> [What to do] Look through the records below and copy each line that includes the word "better".
⟨
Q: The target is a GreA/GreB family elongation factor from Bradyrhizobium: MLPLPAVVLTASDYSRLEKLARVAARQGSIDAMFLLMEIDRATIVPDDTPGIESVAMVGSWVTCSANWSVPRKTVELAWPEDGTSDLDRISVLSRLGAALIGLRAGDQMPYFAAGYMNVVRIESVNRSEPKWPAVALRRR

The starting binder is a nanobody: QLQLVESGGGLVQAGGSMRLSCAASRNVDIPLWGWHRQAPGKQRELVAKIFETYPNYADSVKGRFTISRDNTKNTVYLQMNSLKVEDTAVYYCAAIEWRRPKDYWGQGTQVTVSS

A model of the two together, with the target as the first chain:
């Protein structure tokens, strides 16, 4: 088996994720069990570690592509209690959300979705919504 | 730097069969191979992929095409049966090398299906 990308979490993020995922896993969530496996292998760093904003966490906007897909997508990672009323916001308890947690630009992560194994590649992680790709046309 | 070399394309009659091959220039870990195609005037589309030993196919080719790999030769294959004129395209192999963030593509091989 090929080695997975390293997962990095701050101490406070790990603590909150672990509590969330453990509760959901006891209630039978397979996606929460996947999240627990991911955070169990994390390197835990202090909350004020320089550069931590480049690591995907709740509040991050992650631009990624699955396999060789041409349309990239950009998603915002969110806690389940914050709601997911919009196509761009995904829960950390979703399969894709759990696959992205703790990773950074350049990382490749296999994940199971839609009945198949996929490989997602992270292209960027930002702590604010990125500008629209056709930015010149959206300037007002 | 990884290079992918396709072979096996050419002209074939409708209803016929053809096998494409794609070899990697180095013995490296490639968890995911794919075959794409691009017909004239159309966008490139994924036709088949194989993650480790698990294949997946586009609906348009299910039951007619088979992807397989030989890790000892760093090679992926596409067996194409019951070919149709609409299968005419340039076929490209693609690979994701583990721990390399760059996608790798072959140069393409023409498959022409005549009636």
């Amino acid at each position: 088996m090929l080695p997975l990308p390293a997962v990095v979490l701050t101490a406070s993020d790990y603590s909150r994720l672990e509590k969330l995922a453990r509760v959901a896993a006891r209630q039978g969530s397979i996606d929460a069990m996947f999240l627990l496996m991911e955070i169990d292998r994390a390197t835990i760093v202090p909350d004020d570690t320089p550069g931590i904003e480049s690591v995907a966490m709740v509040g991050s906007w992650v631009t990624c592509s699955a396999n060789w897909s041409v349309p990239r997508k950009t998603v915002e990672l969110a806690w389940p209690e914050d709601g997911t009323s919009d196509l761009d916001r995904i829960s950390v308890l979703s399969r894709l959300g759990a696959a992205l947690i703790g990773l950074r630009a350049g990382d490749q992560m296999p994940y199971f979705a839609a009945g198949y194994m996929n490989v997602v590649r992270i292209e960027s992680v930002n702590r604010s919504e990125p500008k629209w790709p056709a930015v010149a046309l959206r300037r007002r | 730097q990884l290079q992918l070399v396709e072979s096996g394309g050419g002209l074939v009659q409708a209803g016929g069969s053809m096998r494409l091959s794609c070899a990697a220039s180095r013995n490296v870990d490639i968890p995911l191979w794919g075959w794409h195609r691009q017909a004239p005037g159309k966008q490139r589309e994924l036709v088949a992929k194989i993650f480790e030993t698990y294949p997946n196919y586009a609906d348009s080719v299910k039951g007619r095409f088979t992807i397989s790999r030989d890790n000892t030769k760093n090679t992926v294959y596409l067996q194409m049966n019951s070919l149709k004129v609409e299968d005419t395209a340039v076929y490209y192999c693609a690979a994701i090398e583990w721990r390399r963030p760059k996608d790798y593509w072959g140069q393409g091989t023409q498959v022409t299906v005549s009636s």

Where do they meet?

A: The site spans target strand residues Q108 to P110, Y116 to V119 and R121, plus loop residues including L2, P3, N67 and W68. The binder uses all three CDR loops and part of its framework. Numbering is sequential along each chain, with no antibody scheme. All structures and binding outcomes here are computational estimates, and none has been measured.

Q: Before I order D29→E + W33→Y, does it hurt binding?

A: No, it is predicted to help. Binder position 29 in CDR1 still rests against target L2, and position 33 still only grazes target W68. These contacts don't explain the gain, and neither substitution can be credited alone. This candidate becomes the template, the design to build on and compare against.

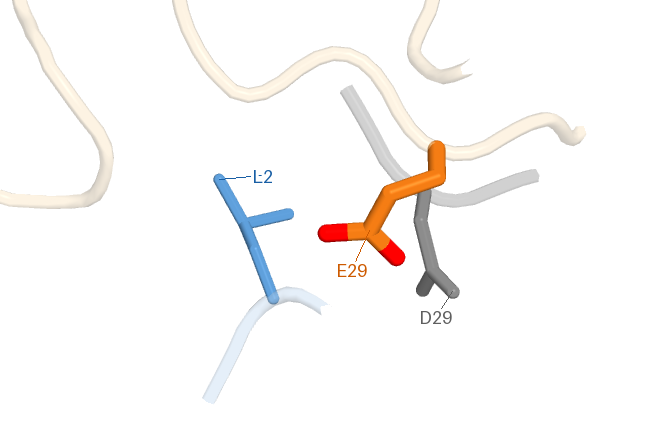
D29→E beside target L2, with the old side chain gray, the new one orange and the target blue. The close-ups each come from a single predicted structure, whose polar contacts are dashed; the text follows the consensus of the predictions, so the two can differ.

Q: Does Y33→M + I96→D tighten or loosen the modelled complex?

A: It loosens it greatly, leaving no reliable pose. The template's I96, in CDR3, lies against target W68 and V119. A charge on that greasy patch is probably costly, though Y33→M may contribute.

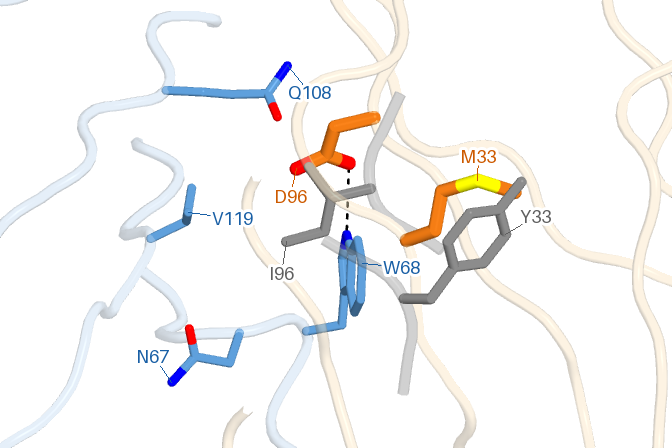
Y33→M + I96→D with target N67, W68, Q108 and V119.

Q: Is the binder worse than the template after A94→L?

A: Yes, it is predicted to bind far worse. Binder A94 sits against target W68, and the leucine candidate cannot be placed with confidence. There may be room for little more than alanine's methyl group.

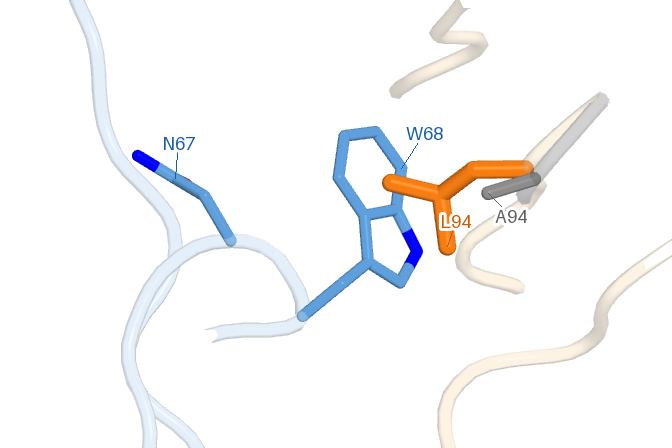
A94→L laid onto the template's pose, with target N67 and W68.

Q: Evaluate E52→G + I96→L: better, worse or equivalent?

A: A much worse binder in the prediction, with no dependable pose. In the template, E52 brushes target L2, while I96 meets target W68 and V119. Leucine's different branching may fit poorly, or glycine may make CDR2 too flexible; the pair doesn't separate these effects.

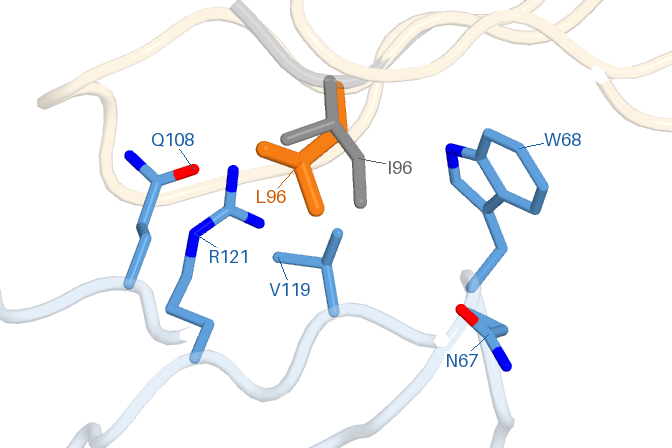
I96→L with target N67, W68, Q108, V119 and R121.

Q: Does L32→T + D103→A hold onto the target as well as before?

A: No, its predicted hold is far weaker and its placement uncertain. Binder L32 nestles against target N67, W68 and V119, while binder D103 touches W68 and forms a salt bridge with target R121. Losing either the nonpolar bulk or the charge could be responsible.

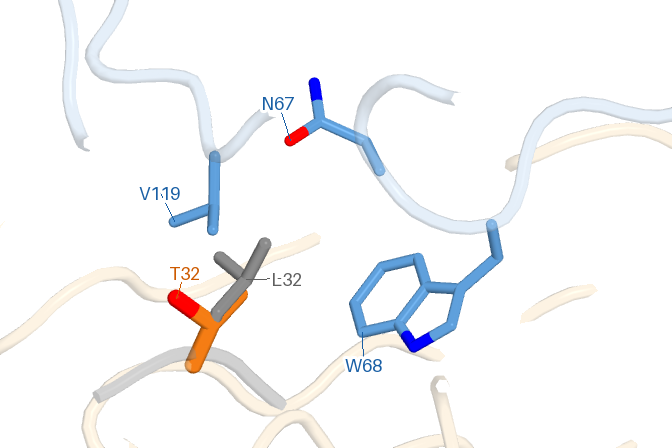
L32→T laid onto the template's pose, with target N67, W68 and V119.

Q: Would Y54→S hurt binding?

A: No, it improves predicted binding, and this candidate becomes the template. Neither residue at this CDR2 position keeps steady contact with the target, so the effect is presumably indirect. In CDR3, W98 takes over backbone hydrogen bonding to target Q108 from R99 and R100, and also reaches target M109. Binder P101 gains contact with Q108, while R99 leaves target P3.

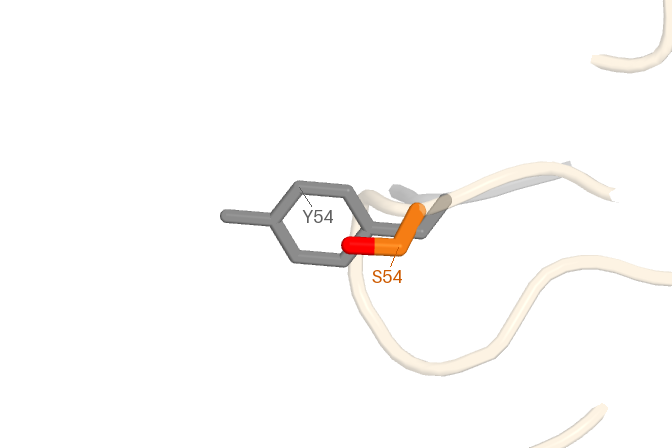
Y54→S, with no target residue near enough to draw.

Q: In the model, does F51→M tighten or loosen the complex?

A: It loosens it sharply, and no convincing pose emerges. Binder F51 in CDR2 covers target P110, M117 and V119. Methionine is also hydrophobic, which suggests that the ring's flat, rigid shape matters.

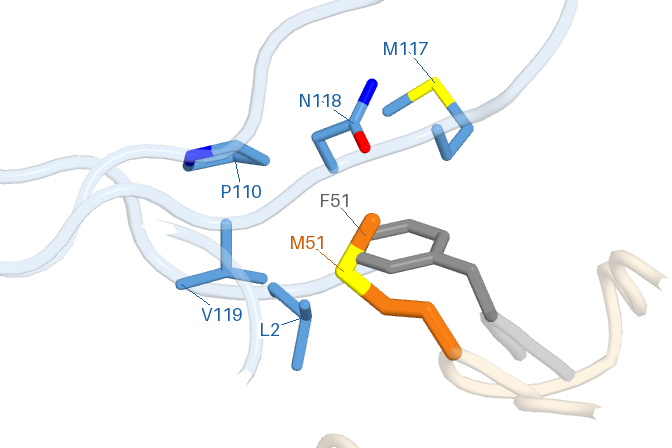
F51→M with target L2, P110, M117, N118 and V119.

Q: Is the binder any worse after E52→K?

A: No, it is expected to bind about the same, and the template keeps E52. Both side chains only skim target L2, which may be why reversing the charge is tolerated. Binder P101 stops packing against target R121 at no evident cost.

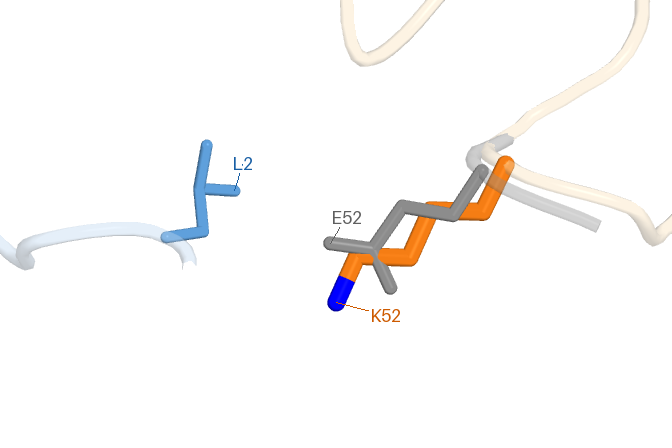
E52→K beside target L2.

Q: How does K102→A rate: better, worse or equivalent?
⟩
> [Written solution]
Q: Evaluate E52→G + I96→L: better, worse or equivalent?
Q: How does K102→A rate: better, worse or equivalent?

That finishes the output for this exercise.